第9話 「死神」
やはり、それが名探偵の専売特許だというわけでも無いのだろうし、そう言った観点から言えば他七日リスカは必ずしも解決率一〇〇パーセント、全ての事件を解決する――なんて万能の名探偵ではないし、寧ろリスカなんて、彼女が迷宮入りさせた事件はそう少なくない。
その事実一つ取ってもお世辞にも他七日リスカは優秀な探偵である、だなんて、とてもじゃないが言えないだろう。
そういう意味で彼女が真に「探偵」であるかどうかの判断は僕には付かないが、しかし、やっぱり彼女が探偵である――(そんな言葉があるのかは知らないが)探偵属性である、と僕は胸を張って宣言できる。
何故ならば――彼女に関してまことしやかに囁かれている噂の一つにこんなものがあるからだ。
他七日リスカ。
――彼女に巻き込まれれば最後、必ず死ぬ、と。
「必ず死ぬ」なんて叩き上げてしまえば、「おいおい、この世界に呪いとか黒魔術とか、そういう方面の設定ぶち込まないでくれよ」なんて思ってしまうかも知れないが、これは別段そういう話でもない。
むしろ「死」なんてものはどうしようもないほどに現実なのに、それをすぐファンタジーに結びつけてしまう方が如何なものかと僕は思うくらいだ。
世間的によく言われるように探偵に行き合うことは事件と遭遇するということ同義である。
旅行をすれば事件が起きるとか、懇意の刑事に「また君かね」なんて声を掛けられる程事件に巻き込まれるとか――それは探偵の一種のステータスなのだろうし、時に死神と揶揄されることすら、その探偵にとっては優秀さの証だろう。
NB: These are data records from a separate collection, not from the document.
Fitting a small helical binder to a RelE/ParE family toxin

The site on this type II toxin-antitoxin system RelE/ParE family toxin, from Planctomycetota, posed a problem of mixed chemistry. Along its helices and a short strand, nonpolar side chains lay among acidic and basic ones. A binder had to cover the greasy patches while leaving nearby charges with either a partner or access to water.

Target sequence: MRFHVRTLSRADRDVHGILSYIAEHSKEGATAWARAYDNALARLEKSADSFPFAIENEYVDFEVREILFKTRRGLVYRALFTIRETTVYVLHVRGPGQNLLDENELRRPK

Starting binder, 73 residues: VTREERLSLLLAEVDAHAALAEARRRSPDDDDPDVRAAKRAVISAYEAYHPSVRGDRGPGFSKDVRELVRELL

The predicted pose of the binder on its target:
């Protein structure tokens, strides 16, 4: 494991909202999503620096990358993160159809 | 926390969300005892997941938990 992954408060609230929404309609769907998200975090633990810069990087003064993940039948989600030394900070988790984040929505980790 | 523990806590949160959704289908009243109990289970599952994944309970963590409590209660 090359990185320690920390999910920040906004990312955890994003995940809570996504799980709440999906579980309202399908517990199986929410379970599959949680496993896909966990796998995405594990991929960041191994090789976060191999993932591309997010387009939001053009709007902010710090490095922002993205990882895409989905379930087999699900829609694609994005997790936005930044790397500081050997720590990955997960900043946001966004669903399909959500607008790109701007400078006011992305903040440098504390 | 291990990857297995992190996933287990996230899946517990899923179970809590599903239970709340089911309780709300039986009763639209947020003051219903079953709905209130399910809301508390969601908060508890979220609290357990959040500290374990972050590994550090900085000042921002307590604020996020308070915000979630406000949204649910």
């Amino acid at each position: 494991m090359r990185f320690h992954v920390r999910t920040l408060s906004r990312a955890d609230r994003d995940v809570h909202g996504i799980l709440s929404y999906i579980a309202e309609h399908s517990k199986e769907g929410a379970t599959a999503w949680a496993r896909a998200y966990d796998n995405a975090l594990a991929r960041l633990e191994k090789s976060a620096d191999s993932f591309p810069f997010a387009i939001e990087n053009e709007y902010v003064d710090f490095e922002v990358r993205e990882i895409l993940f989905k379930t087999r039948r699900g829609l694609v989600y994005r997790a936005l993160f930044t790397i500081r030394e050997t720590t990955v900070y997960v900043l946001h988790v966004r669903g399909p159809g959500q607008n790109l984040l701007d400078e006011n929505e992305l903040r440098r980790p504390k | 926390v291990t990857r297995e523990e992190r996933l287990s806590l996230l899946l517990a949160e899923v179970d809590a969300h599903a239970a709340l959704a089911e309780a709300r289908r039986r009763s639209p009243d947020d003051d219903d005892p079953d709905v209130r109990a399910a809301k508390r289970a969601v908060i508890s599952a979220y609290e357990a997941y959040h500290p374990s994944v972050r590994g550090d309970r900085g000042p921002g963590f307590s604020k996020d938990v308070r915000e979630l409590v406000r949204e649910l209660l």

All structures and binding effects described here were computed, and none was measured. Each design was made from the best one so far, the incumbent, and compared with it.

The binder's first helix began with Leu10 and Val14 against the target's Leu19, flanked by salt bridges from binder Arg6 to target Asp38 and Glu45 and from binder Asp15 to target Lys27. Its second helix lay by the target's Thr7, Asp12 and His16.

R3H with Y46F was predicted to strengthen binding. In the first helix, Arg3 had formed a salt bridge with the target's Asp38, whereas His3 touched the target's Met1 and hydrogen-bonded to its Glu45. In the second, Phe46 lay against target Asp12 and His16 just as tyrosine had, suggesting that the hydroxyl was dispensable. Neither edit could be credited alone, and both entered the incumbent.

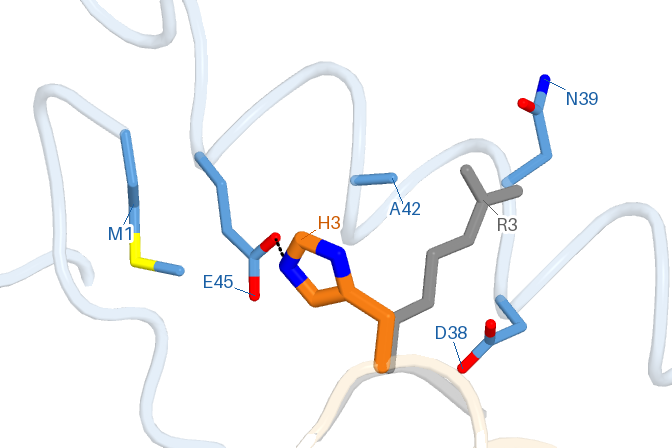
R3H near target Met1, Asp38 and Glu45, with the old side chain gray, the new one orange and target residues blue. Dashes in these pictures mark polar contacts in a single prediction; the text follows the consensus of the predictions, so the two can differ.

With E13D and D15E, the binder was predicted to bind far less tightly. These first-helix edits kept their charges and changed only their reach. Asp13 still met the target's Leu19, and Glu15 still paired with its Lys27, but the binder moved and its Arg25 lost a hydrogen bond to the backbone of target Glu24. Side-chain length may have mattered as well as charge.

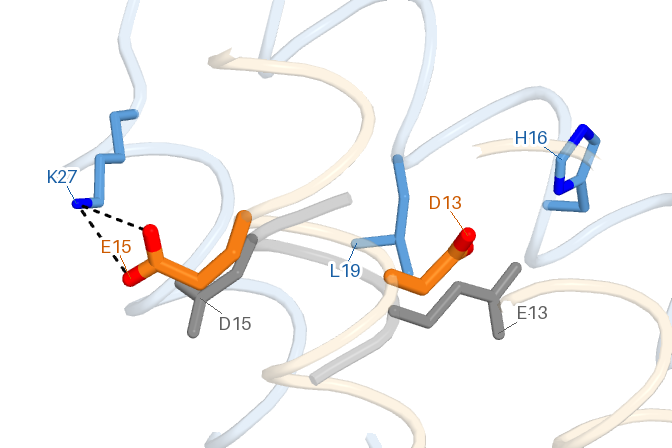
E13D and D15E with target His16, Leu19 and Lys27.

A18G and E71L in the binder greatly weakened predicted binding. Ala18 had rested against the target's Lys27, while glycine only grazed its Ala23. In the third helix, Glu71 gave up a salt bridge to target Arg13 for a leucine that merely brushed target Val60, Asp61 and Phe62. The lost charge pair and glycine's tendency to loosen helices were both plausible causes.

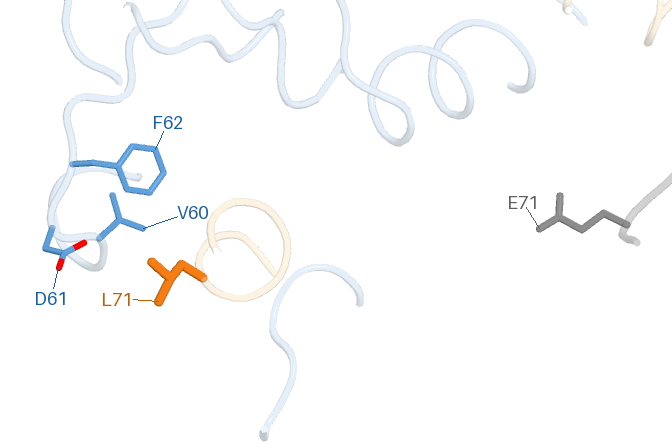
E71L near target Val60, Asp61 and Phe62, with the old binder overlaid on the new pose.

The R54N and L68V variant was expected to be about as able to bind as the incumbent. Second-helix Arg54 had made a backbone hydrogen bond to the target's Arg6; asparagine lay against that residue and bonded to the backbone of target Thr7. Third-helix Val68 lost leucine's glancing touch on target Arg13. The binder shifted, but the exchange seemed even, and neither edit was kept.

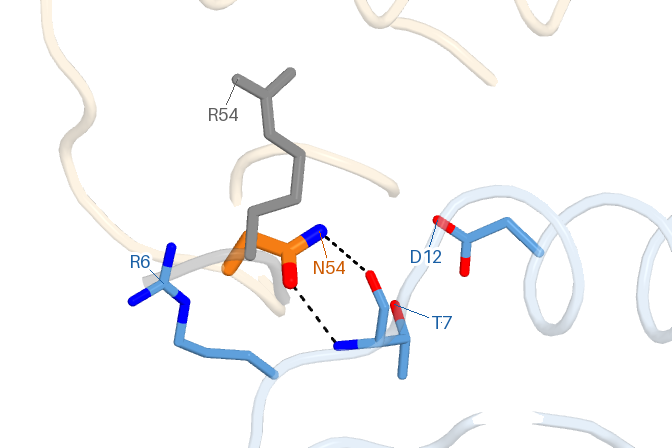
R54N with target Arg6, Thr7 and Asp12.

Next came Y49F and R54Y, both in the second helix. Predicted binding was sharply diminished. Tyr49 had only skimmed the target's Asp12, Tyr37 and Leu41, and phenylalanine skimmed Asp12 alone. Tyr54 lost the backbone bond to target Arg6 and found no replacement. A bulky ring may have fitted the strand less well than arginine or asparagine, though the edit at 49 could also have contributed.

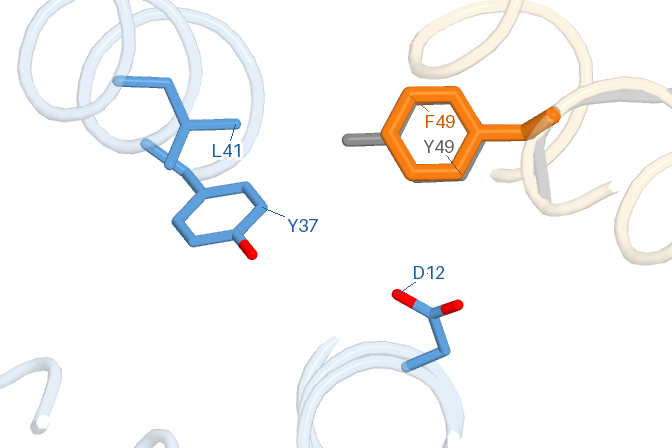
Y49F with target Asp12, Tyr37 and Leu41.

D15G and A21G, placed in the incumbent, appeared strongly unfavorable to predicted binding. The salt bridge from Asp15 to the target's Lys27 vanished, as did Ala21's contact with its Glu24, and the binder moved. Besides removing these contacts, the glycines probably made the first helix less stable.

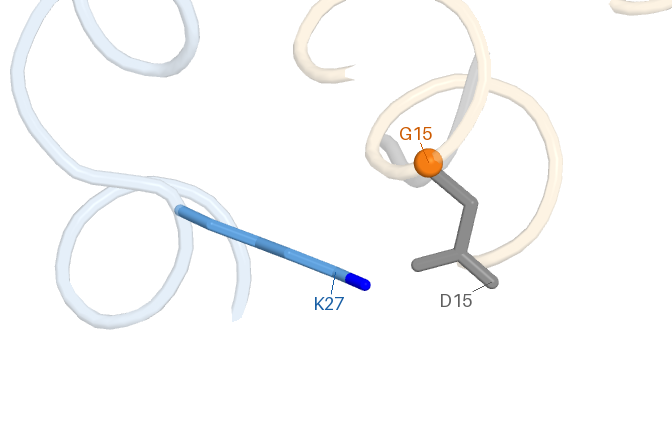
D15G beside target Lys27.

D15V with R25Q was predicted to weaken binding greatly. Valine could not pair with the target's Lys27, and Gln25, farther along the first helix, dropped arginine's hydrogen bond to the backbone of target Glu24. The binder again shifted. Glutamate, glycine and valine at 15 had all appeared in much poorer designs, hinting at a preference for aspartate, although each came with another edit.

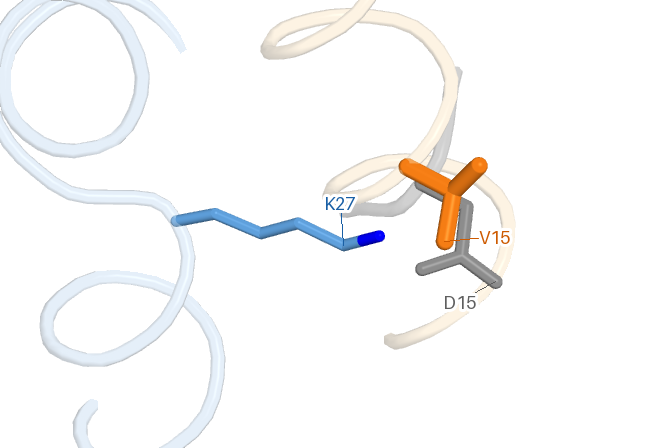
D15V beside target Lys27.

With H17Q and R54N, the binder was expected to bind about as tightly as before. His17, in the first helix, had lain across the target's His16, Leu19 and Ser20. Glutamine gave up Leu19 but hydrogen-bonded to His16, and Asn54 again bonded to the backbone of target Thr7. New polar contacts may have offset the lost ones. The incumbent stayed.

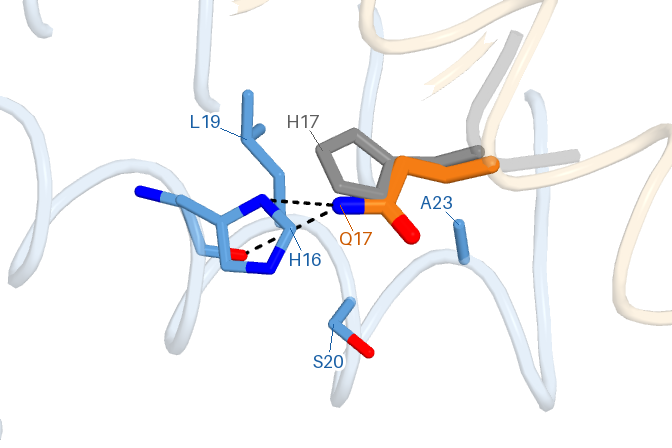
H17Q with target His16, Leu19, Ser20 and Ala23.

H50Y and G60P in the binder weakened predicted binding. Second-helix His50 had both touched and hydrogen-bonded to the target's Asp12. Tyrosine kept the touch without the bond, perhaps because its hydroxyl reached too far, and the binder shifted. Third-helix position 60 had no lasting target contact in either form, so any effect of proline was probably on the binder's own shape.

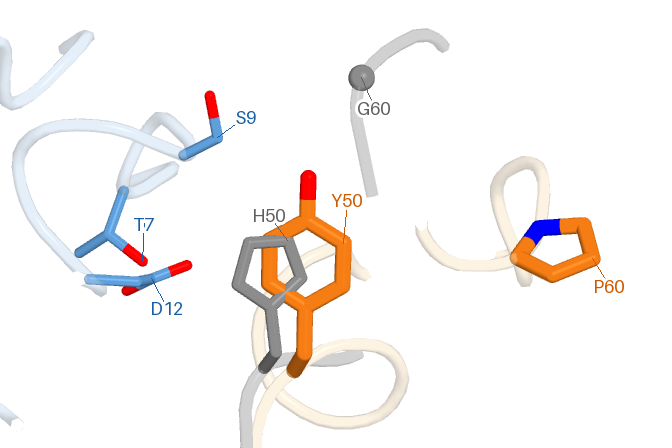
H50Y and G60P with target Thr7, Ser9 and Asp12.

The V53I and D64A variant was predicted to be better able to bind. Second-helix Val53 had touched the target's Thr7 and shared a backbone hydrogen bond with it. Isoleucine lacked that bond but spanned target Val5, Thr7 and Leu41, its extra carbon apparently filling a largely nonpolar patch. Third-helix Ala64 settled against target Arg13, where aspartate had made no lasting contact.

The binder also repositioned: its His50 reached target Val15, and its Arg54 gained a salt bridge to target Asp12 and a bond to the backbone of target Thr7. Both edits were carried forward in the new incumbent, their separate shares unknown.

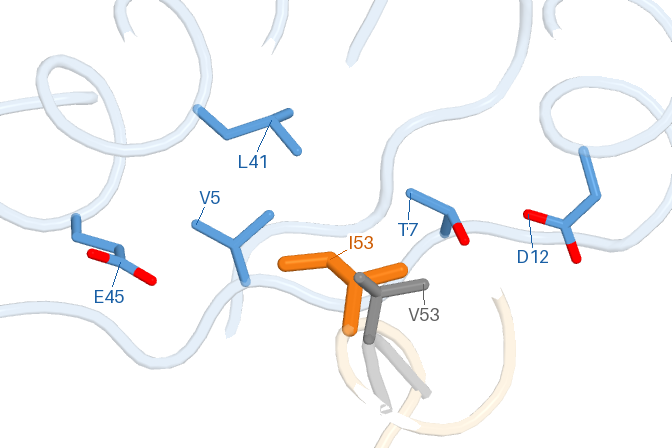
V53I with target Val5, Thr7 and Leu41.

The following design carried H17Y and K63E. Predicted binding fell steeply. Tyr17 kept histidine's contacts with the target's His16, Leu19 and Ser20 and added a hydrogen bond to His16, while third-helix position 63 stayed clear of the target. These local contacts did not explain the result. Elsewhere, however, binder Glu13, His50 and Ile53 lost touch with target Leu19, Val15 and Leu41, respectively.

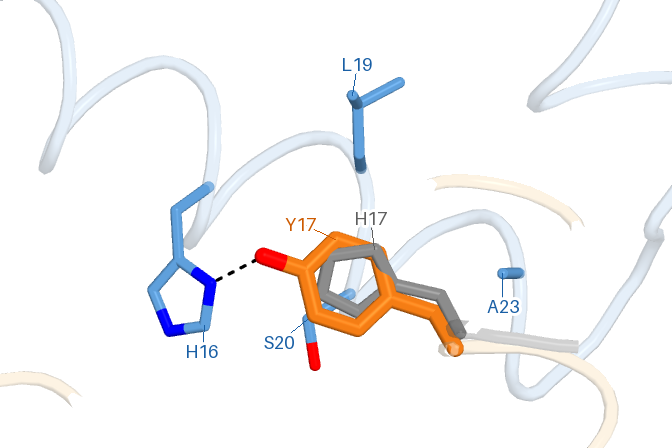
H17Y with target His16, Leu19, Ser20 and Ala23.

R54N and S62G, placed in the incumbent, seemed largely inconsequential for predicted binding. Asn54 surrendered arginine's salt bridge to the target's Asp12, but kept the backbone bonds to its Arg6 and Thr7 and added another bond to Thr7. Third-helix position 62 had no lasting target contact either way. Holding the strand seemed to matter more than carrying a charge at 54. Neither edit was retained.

それは類稀なる推理力なんかよりも圧倒的に「探偵」の証明に他ならないのかも知れない。
――そして、他七日リスカとはそれを意図せずして突き詰めてしまっている。
数多ある探偵に必須のスキル、推理力でも、万能性でも、人脈でも、格闘術でもなく、探偵が一般的に持ち合わせている事故性とでも言うべき平和な盤面そのものを叩き壊してしまうアンバランスさ。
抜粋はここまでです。